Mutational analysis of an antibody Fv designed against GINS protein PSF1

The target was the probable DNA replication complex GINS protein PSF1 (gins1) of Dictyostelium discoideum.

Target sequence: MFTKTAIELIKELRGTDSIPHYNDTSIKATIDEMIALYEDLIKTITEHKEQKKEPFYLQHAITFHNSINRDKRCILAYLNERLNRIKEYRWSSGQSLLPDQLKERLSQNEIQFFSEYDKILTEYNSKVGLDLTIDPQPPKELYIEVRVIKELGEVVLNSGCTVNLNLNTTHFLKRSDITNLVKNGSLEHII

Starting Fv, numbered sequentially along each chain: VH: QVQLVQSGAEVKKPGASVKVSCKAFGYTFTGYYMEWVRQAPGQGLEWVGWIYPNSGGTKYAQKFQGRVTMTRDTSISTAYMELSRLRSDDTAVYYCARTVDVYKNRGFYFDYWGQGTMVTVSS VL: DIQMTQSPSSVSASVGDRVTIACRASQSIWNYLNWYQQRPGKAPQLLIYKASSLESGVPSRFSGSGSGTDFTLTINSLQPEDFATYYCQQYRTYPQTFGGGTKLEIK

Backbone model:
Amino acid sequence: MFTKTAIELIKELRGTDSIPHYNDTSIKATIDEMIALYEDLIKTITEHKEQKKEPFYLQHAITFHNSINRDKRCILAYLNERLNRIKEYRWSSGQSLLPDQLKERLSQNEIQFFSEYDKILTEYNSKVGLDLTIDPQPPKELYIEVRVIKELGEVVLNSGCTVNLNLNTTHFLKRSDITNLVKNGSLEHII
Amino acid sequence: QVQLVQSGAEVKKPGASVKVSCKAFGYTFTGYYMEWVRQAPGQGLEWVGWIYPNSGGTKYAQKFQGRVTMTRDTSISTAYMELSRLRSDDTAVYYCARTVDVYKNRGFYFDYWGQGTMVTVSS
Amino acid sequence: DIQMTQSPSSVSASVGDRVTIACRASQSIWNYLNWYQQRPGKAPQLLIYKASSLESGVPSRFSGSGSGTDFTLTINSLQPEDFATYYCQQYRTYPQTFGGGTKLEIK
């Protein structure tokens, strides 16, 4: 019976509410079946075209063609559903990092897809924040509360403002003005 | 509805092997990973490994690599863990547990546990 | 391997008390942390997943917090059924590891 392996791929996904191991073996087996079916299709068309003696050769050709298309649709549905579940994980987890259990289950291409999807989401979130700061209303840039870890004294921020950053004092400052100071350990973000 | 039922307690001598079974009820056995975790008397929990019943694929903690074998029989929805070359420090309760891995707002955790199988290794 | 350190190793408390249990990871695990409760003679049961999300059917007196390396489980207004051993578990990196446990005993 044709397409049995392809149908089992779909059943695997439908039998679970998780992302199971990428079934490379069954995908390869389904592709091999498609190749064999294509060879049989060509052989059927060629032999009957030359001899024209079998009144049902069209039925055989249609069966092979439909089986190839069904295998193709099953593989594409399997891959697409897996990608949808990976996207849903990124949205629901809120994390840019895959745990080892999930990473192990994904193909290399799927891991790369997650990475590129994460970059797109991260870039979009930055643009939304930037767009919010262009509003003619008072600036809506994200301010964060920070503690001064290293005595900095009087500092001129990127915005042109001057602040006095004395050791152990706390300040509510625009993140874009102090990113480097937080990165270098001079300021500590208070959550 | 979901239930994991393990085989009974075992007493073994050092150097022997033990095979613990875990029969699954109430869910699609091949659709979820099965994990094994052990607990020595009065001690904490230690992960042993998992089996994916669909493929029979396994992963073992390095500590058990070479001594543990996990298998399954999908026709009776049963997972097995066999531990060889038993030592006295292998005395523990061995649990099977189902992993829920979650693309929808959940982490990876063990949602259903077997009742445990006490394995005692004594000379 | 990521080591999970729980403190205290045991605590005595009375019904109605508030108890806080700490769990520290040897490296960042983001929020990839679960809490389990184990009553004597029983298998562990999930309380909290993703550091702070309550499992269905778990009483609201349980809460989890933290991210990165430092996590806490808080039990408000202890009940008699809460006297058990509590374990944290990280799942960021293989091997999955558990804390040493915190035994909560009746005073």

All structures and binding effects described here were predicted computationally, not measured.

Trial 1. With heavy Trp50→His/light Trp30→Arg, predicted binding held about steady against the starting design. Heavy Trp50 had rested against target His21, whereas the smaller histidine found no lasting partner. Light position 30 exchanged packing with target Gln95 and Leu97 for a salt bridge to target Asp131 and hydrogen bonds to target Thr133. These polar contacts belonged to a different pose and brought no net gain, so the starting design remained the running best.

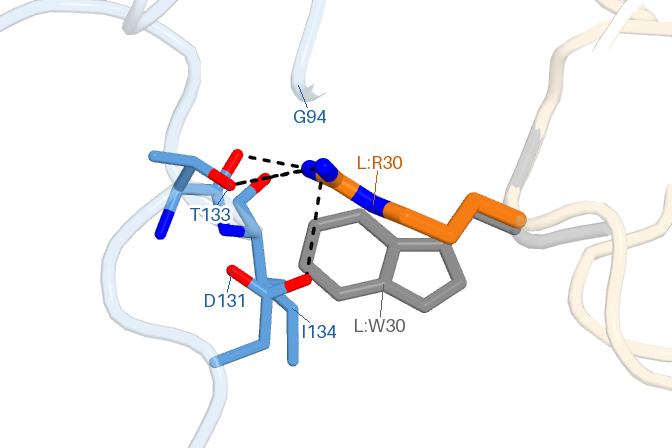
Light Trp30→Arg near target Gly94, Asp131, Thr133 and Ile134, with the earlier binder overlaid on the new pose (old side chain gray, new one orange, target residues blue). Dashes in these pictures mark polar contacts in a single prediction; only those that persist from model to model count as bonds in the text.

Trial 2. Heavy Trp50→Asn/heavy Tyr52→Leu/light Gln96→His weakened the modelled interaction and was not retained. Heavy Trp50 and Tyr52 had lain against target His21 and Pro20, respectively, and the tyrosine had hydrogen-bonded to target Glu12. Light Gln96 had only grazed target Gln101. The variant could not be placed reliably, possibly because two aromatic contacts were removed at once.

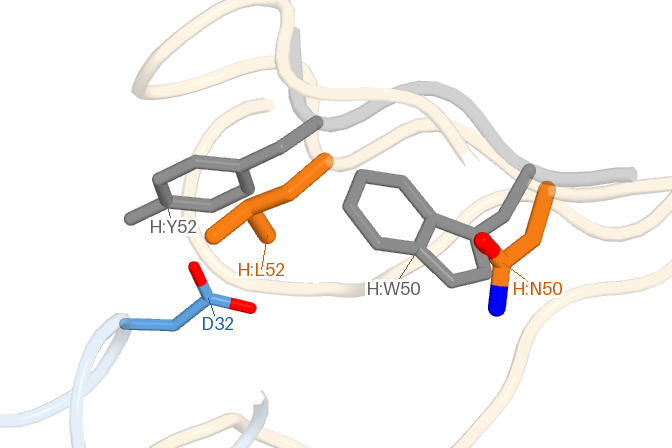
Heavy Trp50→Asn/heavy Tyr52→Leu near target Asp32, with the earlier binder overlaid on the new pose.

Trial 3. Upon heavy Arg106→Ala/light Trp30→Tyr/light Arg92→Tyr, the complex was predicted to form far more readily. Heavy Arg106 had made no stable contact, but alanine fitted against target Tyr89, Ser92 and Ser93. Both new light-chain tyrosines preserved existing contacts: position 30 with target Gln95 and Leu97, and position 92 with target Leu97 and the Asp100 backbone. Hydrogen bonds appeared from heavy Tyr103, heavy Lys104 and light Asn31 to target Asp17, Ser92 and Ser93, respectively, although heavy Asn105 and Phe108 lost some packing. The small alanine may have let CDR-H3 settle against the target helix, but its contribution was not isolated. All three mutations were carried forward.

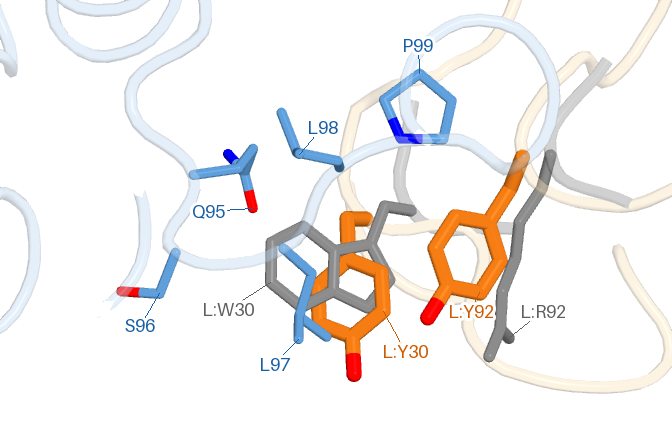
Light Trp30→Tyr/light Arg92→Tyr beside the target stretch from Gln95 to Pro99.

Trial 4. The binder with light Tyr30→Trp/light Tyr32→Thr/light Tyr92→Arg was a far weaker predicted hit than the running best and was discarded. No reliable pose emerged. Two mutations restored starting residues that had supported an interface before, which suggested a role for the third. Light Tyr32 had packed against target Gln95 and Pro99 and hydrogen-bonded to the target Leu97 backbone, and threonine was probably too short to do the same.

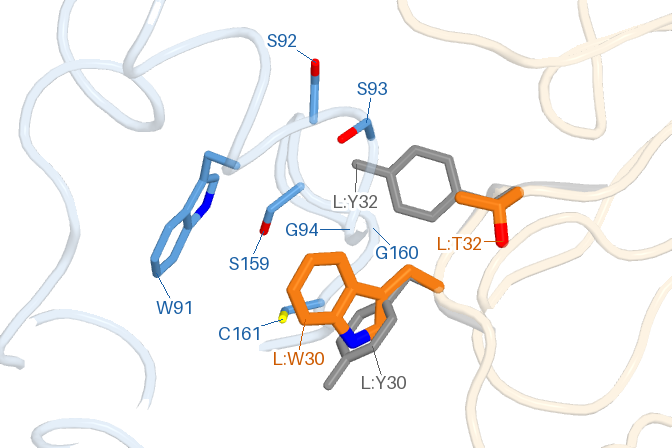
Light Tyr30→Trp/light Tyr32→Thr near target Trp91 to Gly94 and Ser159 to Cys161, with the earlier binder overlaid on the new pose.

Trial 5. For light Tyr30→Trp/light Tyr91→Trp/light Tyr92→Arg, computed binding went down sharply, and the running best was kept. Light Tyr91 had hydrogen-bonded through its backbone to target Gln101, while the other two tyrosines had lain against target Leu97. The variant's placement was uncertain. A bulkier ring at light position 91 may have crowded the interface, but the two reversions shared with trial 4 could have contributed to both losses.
-------------------------
▶ **Task details**: Your answer should consist of all lines above that include the string "were".

▶ **Answer to this problem**:
All structures and binding effects described here were predicted computationally, not measured.
Trial 2. Heavy Trp50→Asn/heavy Tyr52→Leu/light Gln96→His weakened the modelled interaction and was not retained. Heavy Trp50 and Tyr52 had lain against target His21 and Pro20, respectively, and the tyrosine had hydrogen-bonded to target Glu12. Light Gln96 had only grazed target Gln101. The variant could not be placed reliably, possibly because two aromatic contacts were removed at once.
Trial 3. Upon heavy Arg106→Ala/light Trp30→Tyr/light Arg92→Tyr, the complex was predicted to form far more readily. Heavy Arg106 had made no stable contact, but alanine fitted against target Tyr89, Ser92 and Ser93. Both new light-chain tyrosines preserved existing contacts: position 30 with target Gln95 and Leu97, and position 92 with target Leu97 and the Asp100 backbone. Hydrogen bonds appeared from heavy Tyr103, heavy Lys104 and light Asn31 to target Asp17, Ser92 and Ser93, respectively, although heavy Asn105 and Phe108 lost some packing. The small alanine may have let CDR-H3 settle against the target helix, but its contribution was not isolated. All three mutations were carried forward.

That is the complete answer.